Chris Blattman has concerns about Charter Cities. Admittedly, those concerns were published seven years ago. Nevertheless, with Paul Romer’s appointment as Chief Economist of the World Bank the concept of Charter Cities has resurfaced, and with it, the concerns.
Blattman’s concerns are as follows; 1) the sum of good rules is not necessarily a good system, 2) moving out of a failing city is high cost, especially for the marginalized, 3) Charter Cities will likely be too big to fail, 4) Political constraints limit potential of Charter Cities. These are all valid critiques.
First, with regard to Charter Cities, we know that the sum of good rules is a good system because of evidence from the country administering the Charter City. Denmark, for example, has good institutions. That being said, it is possible, though low probability, that applying Danish rules to Madagascar, for example, would not work as well as in Denmark.
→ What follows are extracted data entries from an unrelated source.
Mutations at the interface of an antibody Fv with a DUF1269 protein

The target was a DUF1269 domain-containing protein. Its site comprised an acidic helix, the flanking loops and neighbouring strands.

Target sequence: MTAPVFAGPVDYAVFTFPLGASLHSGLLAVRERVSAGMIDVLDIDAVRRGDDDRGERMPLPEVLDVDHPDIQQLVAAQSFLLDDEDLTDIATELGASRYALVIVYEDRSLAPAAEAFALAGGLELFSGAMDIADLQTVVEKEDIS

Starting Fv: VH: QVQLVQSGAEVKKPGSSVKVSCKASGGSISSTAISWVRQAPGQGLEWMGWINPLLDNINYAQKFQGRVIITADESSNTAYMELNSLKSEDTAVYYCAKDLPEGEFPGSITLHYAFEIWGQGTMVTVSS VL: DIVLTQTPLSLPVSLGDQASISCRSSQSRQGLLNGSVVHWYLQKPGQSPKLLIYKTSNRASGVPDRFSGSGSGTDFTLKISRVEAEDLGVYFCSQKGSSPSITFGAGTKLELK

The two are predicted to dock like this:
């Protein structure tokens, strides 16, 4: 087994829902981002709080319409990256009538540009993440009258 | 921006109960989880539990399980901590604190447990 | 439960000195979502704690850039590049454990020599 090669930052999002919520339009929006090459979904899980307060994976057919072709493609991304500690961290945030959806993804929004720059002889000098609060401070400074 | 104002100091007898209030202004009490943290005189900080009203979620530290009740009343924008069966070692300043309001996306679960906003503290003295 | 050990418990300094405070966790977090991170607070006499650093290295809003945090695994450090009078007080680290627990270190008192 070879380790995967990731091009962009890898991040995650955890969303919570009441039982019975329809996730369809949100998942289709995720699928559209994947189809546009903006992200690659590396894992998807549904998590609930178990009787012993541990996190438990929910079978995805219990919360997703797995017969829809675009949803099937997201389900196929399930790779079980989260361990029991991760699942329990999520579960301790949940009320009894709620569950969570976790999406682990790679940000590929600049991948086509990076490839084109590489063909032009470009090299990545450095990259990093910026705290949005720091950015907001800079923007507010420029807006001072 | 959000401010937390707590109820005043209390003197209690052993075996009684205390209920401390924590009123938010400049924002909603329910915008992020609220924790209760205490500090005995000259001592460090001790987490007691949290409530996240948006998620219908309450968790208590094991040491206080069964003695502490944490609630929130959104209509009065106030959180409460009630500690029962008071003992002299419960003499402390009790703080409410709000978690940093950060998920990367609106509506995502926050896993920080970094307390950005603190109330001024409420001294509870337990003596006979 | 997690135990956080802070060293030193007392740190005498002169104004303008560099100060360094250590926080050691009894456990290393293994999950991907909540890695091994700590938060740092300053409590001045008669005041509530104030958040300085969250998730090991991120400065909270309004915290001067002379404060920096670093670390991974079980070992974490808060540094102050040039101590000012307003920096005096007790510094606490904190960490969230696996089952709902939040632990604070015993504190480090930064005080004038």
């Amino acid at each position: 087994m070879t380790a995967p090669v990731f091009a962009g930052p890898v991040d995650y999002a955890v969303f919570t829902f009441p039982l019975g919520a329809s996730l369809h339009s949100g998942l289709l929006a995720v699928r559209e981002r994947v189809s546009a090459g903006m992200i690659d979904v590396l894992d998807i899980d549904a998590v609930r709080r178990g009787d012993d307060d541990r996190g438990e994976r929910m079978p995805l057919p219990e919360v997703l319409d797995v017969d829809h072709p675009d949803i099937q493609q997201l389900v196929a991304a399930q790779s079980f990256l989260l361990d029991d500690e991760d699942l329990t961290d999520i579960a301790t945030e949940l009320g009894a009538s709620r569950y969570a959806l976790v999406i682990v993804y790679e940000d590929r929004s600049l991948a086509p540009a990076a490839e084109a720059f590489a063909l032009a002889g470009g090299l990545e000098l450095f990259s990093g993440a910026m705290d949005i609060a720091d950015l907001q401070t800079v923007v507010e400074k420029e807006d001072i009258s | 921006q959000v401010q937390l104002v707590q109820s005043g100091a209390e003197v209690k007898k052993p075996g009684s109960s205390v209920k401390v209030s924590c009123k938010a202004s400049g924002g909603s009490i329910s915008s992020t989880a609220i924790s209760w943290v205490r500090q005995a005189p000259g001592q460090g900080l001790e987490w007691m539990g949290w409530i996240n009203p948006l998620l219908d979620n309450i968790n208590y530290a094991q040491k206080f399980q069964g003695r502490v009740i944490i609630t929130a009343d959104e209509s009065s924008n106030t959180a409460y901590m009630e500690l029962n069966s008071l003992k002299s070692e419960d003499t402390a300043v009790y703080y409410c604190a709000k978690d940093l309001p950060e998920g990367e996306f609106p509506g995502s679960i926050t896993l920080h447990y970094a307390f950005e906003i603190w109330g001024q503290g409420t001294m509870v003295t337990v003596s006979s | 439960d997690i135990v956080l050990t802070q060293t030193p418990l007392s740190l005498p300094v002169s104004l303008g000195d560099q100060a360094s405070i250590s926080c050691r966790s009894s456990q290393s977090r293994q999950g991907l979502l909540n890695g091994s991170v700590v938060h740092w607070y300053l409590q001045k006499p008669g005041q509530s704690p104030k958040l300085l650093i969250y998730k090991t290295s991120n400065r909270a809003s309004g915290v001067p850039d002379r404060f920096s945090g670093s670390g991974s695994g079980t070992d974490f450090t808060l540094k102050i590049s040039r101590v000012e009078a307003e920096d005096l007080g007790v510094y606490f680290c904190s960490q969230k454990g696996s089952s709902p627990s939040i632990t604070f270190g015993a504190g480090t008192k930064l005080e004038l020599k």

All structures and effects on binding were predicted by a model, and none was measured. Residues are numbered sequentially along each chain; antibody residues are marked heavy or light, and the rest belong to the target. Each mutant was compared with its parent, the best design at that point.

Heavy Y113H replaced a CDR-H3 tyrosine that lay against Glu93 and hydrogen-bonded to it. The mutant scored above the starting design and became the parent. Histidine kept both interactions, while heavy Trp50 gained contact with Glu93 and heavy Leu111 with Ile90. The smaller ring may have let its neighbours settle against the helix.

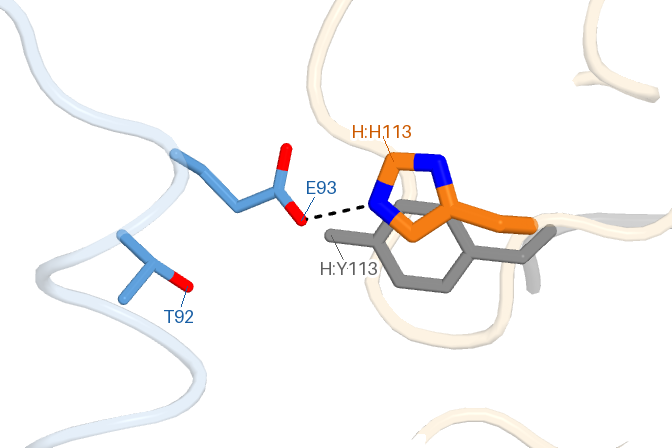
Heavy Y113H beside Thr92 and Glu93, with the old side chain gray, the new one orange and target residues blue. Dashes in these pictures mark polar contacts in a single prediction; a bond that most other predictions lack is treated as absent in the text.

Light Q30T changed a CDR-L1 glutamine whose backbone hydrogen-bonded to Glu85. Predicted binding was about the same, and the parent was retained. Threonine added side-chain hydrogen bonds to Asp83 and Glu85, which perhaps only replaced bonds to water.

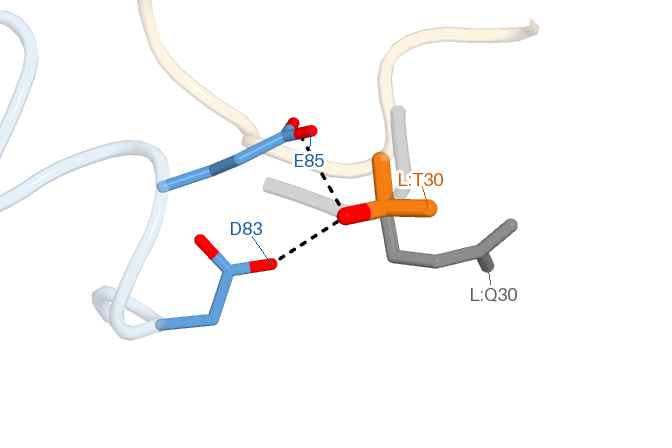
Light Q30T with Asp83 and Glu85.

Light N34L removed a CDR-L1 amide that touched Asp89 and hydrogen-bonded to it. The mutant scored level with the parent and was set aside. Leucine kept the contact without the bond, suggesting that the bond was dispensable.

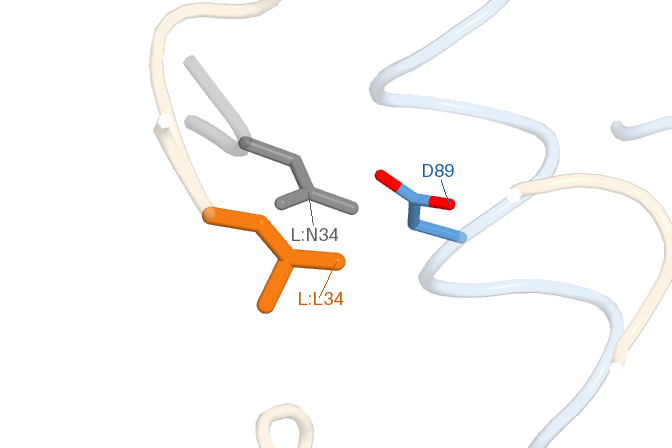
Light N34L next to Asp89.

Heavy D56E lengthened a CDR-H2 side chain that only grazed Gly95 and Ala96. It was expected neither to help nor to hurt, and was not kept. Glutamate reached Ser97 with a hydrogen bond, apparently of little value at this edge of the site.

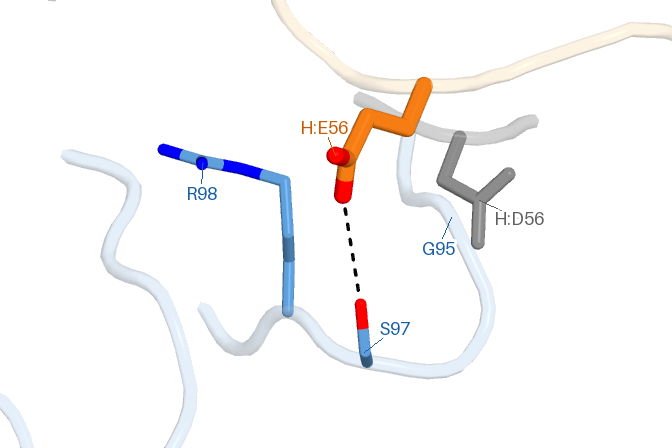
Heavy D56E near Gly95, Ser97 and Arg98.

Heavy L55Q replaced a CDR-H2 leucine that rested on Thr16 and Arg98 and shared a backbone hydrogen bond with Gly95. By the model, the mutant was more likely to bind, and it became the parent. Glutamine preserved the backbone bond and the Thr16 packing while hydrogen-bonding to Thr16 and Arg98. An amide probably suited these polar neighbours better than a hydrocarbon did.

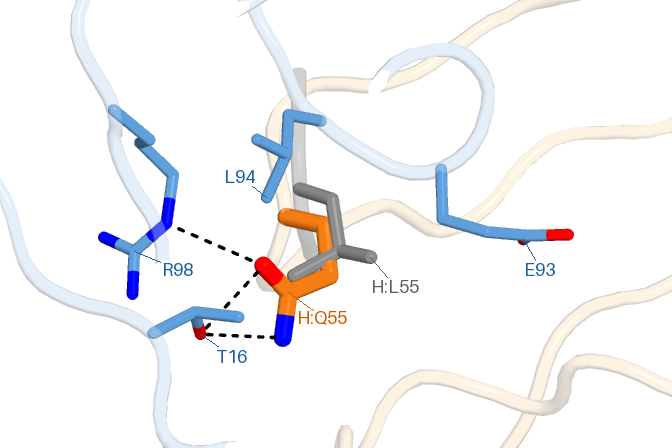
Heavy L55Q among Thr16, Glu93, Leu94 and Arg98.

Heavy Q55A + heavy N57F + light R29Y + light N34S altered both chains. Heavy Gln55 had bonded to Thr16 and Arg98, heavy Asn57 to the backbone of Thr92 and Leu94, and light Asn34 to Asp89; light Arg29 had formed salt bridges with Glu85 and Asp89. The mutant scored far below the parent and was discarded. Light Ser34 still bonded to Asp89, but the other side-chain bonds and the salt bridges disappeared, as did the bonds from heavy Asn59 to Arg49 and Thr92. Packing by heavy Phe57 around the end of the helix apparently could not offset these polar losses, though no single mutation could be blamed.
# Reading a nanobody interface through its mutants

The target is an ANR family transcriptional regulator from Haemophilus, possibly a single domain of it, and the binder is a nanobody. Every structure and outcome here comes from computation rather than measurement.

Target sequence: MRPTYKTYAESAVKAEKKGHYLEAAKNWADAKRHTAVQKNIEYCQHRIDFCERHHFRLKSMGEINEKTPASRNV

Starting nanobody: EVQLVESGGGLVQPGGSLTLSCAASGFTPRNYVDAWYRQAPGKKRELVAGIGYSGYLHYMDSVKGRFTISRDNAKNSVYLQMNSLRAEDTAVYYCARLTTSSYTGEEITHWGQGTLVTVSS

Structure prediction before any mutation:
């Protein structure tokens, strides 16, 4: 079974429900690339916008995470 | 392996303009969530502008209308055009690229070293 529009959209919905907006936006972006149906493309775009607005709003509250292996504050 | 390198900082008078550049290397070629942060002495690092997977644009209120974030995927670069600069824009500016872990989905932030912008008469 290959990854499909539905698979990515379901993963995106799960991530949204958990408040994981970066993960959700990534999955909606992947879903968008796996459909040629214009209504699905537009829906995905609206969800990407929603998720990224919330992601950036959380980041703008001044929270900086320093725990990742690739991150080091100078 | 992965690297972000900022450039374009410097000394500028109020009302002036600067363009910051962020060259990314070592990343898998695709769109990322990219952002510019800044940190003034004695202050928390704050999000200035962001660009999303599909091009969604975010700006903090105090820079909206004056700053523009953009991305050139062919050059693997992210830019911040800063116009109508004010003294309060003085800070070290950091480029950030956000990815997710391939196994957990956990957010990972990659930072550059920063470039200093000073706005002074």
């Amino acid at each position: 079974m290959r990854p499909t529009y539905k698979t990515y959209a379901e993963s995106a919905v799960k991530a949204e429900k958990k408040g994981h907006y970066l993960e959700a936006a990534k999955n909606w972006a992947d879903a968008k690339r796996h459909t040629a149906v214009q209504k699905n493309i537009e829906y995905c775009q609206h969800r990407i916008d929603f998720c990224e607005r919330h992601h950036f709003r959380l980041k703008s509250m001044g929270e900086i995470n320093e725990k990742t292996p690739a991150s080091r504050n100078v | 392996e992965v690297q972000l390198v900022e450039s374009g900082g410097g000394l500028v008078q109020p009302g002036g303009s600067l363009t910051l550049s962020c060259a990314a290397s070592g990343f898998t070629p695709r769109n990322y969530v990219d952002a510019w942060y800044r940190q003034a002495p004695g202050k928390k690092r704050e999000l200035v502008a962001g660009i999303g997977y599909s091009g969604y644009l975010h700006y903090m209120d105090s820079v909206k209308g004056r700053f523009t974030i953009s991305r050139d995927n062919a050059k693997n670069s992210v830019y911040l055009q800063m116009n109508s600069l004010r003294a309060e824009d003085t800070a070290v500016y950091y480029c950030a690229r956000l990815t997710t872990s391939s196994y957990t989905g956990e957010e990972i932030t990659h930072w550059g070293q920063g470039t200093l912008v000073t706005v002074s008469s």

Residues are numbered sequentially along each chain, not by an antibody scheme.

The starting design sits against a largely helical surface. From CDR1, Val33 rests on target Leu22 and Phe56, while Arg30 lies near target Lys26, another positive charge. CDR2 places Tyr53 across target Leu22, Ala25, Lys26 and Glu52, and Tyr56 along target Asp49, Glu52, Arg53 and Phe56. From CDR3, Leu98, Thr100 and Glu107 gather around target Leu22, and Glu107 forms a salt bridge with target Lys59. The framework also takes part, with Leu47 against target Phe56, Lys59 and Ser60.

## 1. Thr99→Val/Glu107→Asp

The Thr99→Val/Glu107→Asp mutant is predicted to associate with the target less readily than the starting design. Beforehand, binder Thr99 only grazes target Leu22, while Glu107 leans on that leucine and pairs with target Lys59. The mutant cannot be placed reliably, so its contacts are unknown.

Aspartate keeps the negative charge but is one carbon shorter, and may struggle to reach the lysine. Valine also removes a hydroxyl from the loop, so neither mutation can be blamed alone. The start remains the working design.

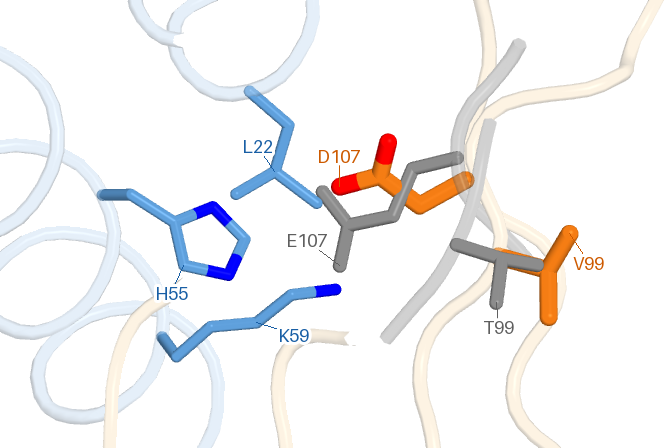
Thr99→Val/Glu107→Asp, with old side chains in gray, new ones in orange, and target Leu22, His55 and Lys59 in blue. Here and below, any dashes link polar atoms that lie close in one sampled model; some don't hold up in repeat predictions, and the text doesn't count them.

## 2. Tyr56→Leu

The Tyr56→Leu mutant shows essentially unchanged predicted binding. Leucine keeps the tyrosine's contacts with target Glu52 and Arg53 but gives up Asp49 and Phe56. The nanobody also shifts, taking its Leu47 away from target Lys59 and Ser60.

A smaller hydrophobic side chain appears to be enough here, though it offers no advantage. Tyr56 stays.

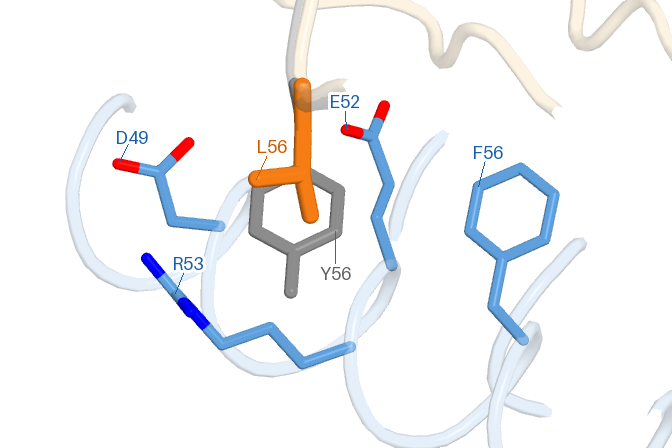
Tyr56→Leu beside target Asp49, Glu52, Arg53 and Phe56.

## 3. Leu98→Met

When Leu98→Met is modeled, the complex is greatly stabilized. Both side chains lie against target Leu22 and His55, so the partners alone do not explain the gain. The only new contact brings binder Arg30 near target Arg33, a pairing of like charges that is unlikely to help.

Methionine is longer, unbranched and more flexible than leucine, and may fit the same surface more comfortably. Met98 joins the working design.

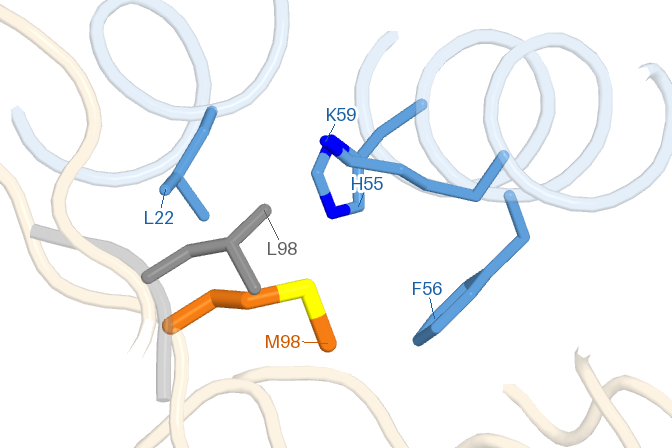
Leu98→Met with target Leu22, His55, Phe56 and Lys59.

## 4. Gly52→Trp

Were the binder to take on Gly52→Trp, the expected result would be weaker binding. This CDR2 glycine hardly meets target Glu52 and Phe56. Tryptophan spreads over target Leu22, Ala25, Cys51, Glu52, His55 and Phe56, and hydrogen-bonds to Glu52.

Second, exit alone is unlikely to be a sufficient constraint on Charter Cities. The cost of exit is very high for some. That being said, Charter Cities would have to initially attract these residents. That means that Charter Cities would have to offer substantive improvements over existing conditions to attract residents. There is a long term risk that the quality of the Charter City falters. However, given the initial standard of the Charter City, it is hard to imagine the risk of the Charter City faltering is greater than the risk of the host country faltering.
Third, that the administering country might be pressured to give citizenship to residents of a faltering Charter City is a concern. However, this risk would improve the governance of the Charter City to mitigate such a risk.
Fourth, political constraints do limit Charter Cities. Nevertheless, it is impossible to escape the political process. Opt-in reforms, like Charter Cities, are likely to offer better improvements than traditional legislation which directly affects many interest groups.
More generally, the value of Charter Cities lies in improving institutions. The administration of a developed country is merely a means toward improving institutions. There are other ways of administering new cities which can lead to improved institutions.
What I call proprietary cities are one such alternative. It is important to note that Romer is not a fan. Proprietary cities are private cities where the developer retains land ownership and influences the legal and regulatory system. According to the World Bank, best practices for special economic zones include private development of physical infrastructure. By owning the land, the developer internalizes externalities. Infrastructure increases the value of the land; therefore, the developer is incentivized to provide it.
The same logic applies to legal systems. A good legal system would increase the value of the land. As such, a city developer has an incentive to provide a good legal system. There are numerous multi-billion-dollar new city projects worldwide. Hiring a British judge and implementing common law could add a great deal of value to such projects.
Proprietary cities face different obstacles than Charter Cities. For example, Blattman’s third objection would not apply. At the same time, private companies can be more resistant to public pressure increasing the likelihood of legal abuses.
Of course, there are numerous alternatives beside Charter Cities and proprietary cities. A new city could be administered of a board of representatives from the host country, business community, and World Bank. Nevertheless, broadly speaking, I believe the potential benefits of free cities (my umbrella term) far outweigh the risk.